Thursday, October 15, 2015

Some day, the East Houston Reconstruction Project will end, but not anytime soon



The East Houston Reconstruction Project, which started in the heady early summer days of 2010, is now reportedly three years behind schedule.

On Tuesday night, reps from the Department of Design and Construction (DDC) provided CB3's Transportation & Public Safety/Environment Committee with an update. BoweryBoogie was there and filed a report.

An excerpt:

Blame the delays on unforeseen obstacles and the ensuing quibbling between city agencies and utility companies over responsibility. Apparently such “unforeseen utility interference” requires “specialty work” that can only be handled by one company over another. For instance, Con Edison or Verizon called down to relocate certain equipment or maintain abandoned gas mains before the water piping infrastructure goes in. But no one involved owns up to the responsibility when there are delays or issues encountered.

Per BB, the latest completion date is now September 2016, and with a price tag hitting $88 million. Head to BoweryBoogie here for the full story.

The DDC is reconstructing/replacing combined sewers, trunk main, water mains, catch basins, fire hydrants, sidewalks, etc., etc., along East Houston Street, from the Bowery to the FDR Drive.

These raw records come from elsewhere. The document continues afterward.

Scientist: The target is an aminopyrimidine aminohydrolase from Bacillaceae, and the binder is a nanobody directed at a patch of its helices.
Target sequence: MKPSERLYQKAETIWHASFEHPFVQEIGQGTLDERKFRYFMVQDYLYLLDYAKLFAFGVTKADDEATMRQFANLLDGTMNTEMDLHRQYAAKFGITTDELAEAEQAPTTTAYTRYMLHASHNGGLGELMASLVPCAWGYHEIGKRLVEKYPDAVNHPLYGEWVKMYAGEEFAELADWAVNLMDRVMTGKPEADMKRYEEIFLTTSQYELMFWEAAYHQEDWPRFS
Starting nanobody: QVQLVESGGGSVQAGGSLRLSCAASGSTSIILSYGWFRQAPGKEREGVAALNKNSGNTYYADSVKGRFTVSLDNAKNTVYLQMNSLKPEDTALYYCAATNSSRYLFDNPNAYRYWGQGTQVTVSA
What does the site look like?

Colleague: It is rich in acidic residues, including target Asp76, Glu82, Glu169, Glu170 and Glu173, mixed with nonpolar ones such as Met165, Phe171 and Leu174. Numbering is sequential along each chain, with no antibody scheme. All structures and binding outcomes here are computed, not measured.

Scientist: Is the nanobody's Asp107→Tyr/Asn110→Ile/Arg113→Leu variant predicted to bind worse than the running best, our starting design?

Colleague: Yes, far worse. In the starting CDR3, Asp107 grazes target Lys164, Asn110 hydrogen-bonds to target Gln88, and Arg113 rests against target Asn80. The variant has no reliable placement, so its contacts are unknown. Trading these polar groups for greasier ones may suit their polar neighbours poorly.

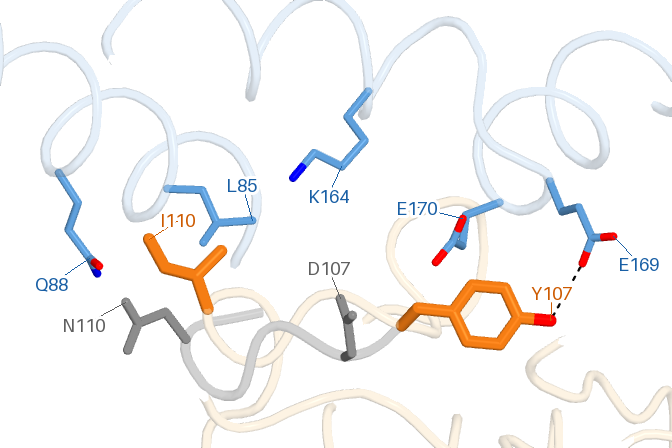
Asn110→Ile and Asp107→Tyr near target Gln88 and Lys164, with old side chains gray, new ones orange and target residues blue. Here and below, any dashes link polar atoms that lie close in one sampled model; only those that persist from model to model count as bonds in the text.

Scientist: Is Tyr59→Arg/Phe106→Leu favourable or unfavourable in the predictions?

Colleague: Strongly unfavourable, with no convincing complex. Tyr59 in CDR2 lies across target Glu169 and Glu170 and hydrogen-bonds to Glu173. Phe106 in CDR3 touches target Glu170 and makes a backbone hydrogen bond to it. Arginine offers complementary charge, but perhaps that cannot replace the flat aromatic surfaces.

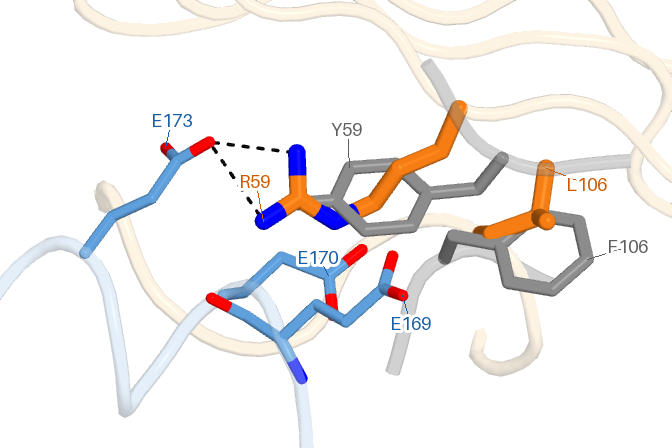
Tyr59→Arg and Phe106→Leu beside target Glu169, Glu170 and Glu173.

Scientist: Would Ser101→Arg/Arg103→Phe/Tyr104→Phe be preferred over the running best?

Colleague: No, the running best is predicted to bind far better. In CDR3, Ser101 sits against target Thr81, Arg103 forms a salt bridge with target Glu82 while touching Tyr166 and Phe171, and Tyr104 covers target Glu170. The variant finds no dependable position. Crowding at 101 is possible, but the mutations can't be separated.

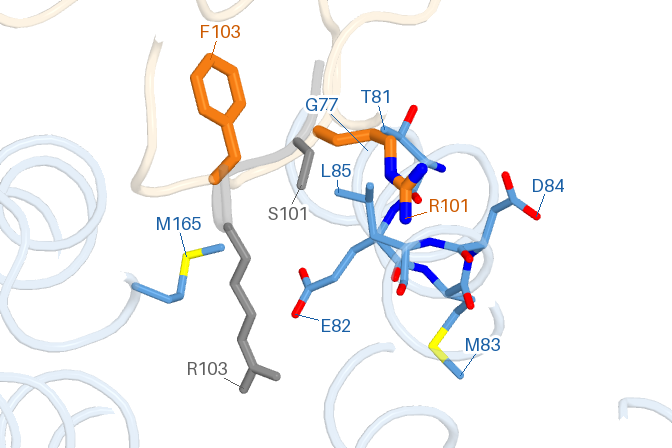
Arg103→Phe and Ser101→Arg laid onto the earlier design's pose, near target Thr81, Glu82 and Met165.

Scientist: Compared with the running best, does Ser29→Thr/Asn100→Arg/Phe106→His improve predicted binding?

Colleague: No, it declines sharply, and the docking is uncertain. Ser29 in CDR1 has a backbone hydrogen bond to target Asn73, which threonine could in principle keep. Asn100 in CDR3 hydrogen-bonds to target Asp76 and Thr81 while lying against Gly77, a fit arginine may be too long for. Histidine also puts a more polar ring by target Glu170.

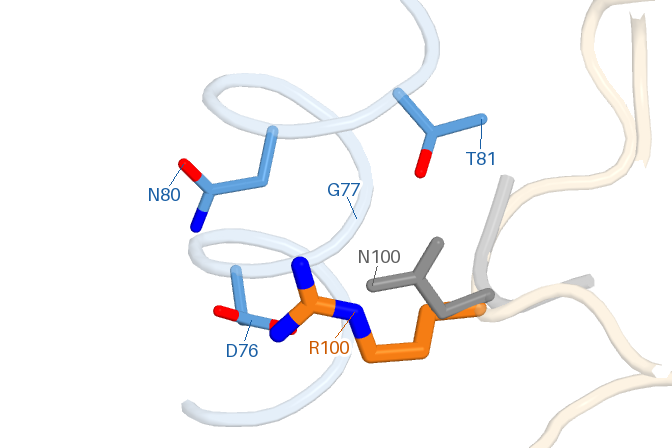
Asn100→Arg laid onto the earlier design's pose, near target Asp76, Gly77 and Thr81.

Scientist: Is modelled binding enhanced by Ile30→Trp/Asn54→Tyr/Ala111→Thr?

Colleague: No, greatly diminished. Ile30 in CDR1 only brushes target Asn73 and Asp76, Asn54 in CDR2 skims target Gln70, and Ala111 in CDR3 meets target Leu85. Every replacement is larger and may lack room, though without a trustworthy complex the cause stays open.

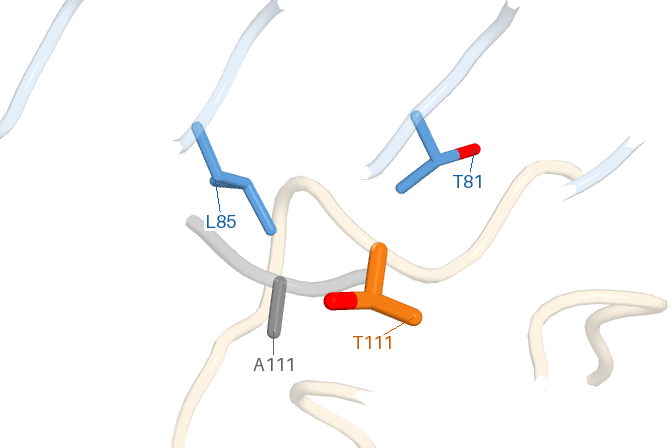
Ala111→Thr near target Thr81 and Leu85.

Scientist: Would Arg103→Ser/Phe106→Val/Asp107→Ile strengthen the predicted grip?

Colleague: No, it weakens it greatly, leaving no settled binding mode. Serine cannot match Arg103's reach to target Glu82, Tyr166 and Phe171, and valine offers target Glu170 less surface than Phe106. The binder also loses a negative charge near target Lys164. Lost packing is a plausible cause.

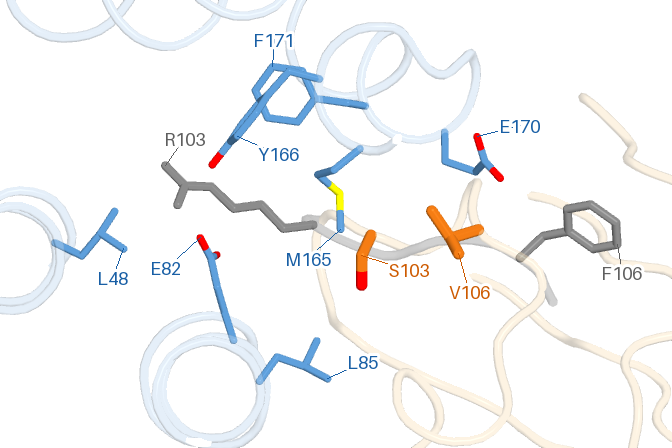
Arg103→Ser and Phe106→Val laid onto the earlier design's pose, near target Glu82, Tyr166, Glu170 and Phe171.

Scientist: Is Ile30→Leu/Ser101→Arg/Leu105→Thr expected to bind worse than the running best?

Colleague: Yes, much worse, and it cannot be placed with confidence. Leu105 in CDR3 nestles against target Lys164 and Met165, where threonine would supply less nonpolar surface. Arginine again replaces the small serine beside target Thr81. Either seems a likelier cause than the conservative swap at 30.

[Photo of Ed Strians by EVG]

Previously on EV Grieve:
Coming soon to East Houston: Construction, hell, rodent control stations

Long-threatened East Houston reconstruction starting this month

East Houston Street construction will be a living hell for an extra year

5 comments:

Anonymous said...

I bet the construction companies purposely do not finish projects like that so they can use those sites for storing their equipment while they wait for the next project.

Anonymous said...

As I type this they are actually finishing laying the stone sidewalk in the "plaza" in front of the Punjab.

Anonymous said...

Won't be surprised if it never finishes. It's such a heavily travelled street and for some reason the terrain doesn't seem to be having any of it. On the plus side it will provide construction jobs in perpetuity.

Anonymous said...

Is this just incompetence or corruption?

Similarly, why is the Cooper / Astor Place plaza taking 4 years now?
The Empire State building was done in a little over a year.

Anonymous said...

FWIW, the Astor/Cooper project has undergone a big activity spurt in the last month. It's starting to shape up.